• **Exercise directions**: Exactly the lines below, starting with the one containing "## Design 5: S33V and S53E" and going on through the one containing "Result: Much lower", must be reproduced, both ends included, and no pictures with them.

(Saved entries)
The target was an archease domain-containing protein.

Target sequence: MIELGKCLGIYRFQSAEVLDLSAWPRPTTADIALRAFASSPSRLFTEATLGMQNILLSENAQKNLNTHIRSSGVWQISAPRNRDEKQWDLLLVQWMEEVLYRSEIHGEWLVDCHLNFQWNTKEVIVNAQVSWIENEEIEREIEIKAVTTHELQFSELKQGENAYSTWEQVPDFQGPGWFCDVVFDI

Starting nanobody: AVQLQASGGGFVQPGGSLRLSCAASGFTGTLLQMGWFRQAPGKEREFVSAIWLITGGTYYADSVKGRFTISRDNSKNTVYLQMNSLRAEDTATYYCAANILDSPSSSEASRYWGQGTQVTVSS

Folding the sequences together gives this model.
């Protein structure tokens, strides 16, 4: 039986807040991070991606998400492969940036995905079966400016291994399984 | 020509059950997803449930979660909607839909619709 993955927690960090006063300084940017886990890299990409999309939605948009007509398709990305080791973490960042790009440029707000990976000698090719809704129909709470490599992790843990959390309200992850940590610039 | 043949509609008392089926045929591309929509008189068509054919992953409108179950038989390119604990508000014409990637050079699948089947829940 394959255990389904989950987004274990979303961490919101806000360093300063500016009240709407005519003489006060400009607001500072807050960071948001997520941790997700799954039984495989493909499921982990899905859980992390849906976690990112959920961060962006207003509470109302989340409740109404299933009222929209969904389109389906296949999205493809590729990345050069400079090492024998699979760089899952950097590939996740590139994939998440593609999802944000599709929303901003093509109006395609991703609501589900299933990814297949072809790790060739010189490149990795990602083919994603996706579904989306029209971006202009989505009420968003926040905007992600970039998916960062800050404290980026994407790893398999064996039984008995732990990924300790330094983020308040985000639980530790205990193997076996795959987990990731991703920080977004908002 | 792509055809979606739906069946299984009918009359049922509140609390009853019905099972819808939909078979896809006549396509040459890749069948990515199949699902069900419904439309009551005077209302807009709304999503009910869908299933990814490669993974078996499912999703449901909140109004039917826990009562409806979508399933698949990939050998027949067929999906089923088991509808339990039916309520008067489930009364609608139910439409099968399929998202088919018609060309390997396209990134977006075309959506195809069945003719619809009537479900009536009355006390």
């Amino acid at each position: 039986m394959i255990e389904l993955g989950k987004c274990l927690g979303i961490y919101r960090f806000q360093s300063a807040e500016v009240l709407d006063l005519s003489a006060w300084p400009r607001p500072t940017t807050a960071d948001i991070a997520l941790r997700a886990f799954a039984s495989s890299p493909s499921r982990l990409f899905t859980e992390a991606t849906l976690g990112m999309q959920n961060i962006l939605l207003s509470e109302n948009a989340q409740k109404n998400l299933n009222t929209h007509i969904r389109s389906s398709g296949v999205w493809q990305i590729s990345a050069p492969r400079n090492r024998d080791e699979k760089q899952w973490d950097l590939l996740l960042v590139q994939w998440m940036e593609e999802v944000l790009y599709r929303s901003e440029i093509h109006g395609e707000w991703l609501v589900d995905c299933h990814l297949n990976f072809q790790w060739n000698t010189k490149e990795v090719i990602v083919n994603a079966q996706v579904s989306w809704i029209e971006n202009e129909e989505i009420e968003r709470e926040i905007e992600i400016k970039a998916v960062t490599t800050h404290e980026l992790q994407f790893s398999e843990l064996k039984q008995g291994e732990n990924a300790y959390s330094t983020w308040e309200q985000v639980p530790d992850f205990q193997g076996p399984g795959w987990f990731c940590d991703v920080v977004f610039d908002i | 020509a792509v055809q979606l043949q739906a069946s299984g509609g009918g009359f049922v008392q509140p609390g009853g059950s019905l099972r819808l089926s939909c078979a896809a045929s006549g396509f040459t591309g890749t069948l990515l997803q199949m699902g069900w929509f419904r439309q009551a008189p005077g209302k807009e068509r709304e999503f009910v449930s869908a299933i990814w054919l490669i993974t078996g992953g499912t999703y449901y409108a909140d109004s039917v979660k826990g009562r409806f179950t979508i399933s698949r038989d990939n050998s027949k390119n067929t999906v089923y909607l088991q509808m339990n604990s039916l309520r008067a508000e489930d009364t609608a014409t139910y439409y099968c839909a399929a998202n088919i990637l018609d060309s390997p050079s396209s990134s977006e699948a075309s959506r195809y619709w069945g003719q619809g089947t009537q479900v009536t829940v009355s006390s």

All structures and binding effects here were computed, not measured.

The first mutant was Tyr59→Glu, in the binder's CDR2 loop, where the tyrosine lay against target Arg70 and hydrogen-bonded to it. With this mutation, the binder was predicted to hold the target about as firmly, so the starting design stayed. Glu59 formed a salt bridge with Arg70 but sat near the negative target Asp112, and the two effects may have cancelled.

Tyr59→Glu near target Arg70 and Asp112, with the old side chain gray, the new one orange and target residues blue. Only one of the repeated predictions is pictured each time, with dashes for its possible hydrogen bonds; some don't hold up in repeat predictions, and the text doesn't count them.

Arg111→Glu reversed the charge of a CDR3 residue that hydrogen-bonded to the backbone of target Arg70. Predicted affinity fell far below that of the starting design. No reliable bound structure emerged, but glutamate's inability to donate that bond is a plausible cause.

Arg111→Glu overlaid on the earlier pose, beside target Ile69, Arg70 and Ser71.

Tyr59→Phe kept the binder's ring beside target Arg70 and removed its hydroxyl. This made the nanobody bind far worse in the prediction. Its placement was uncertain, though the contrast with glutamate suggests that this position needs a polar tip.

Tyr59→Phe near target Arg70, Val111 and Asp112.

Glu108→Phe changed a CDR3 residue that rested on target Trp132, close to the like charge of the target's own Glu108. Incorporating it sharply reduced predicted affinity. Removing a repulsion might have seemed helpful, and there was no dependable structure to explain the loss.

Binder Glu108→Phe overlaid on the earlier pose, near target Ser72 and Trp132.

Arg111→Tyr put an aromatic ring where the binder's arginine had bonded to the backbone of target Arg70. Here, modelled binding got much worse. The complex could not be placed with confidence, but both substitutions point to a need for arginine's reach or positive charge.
==
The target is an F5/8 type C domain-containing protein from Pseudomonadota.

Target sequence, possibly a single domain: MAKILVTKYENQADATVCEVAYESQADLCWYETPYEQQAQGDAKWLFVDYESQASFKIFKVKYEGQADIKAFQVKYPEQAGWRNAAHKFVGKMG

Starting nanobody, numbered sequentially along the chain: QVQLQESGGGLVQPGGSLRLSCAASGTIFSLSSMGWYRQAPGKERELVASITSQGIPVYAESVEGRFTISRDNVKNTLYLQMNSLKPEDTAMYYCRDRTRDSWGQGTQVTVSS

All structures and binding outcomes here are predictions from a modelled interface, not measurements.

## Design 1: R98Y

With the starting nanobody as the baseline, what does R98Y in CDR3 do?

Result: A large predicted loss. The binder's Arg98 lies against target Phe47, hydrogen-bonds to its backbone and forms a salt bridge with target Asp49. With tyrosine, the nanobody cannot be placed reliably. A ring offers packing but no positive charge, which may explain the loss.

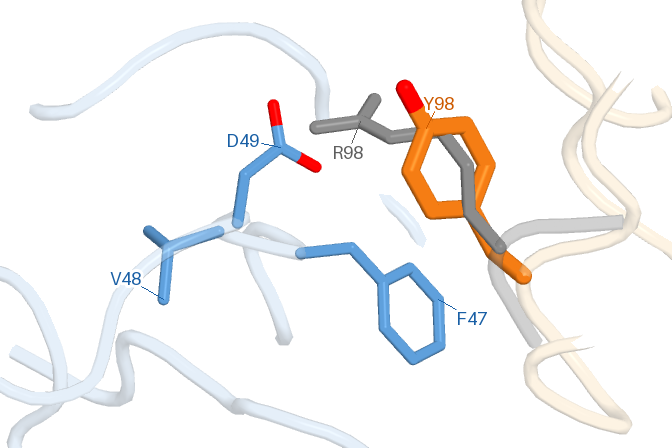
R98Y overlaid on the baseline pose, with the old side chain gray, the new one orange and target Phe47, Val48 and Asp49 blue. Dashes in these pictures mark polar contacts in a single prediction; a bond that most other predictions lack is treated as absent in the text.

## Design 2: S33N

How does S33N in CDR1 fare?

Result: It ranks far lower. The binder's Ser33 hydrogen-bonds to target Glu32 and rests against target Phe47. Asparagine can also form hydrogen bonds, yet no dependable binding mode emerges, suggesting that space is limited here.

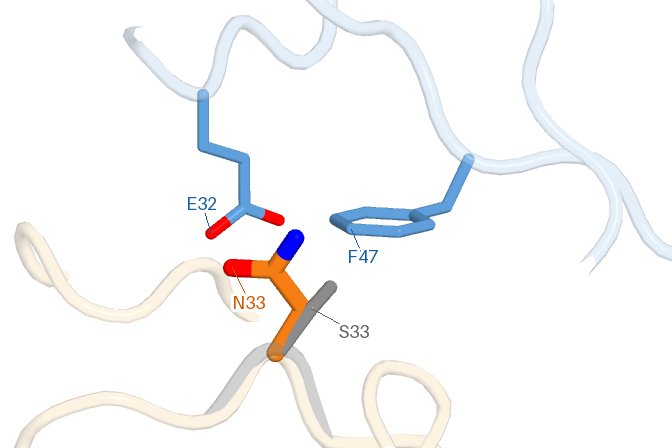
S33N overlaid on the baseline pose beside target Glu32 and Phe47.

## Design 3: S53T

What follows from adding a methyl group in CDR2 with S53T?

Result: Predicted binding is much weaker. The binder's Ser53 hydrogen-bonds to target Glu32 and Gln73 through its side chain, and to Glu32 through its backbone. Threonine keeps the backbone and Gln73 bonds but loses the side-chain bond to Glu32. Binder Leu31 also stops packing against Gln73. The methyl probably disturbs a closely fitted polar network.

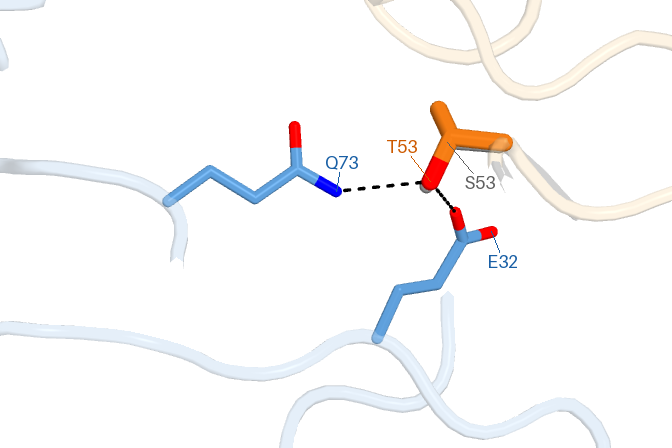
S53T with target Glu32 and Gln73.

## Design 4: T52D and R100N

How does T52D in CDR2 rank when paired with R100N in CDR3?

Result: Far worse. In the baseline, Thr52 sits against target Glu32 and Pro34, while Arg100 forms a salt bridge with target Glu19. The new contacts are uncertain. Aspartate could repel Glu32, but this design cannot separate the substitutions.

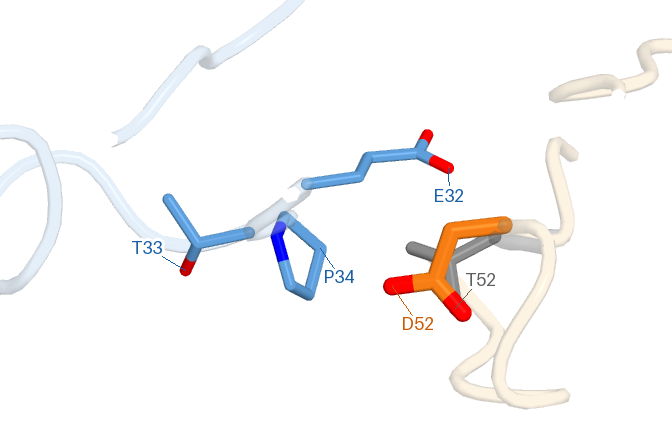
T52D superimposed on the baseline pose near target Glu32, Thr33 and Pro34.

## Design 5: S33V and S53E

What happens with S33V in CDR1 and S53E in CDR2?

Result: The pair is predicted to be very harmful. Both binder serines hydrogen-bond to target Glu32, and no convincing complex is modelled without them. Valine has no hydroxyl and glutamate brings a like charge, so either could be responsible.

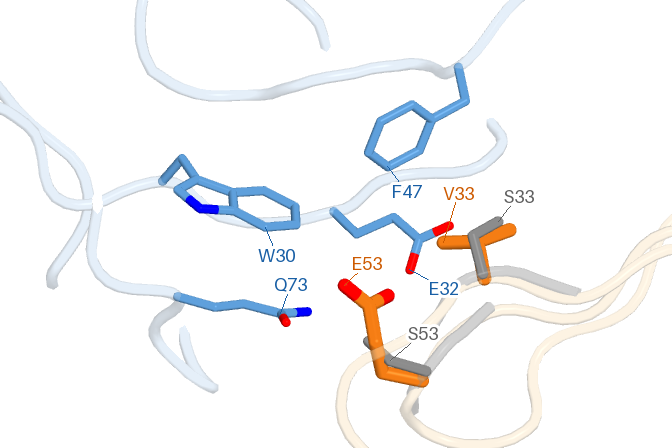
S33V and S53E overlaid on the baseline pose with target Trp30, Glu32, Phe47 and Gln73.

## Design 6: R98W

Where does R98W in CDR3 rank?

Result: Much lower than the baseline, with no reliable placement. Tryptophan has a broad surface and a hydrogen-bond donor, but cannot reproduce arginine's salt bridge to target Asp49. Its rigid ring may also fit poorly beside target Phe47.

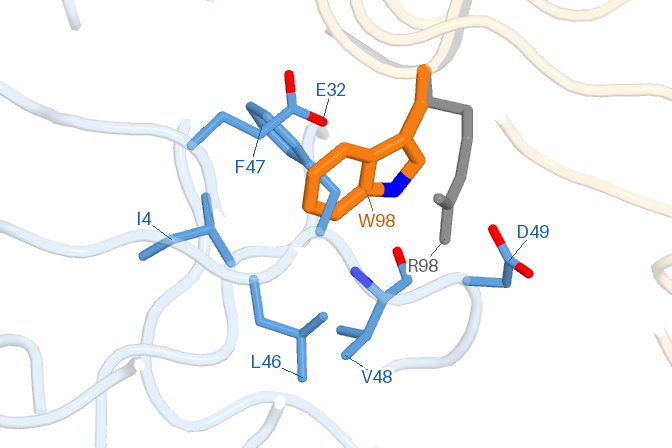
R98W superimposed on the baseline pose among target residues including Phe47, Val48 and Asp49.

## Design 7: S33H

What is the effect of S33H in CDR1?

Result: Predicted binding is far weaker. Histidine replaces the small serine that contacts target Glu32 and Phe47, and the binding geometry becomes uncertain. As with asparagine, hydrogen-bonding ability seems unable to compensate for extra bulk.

• **Solution to this problem**:
## Design 5: S33V and S53E

What happens with S33V in CDR1 and S53E in CDR2?

Result: The pair is predicted to be very harmful. Both binder serines hydrogen-bond to target Glu32, and no convincing complex is modelled without them. Valine has no hydroxyl and glutamate brings a like charge, so either could be responsible.

S33V and S53E overlaid on the baseline pose with target Trp30, Glu32, Phe47 and Gln73.

## Design 6: R98W

Where does R98W in CDR3 rank?

Result: Much lower than the baseline, with no reliable placement. Tryptophan has a broad surface and a hydrogen-bond donor, but cannot reproduce arginine's salt bridge to target Asp49. Its rigid ring may also fit poorly beside target Phe47.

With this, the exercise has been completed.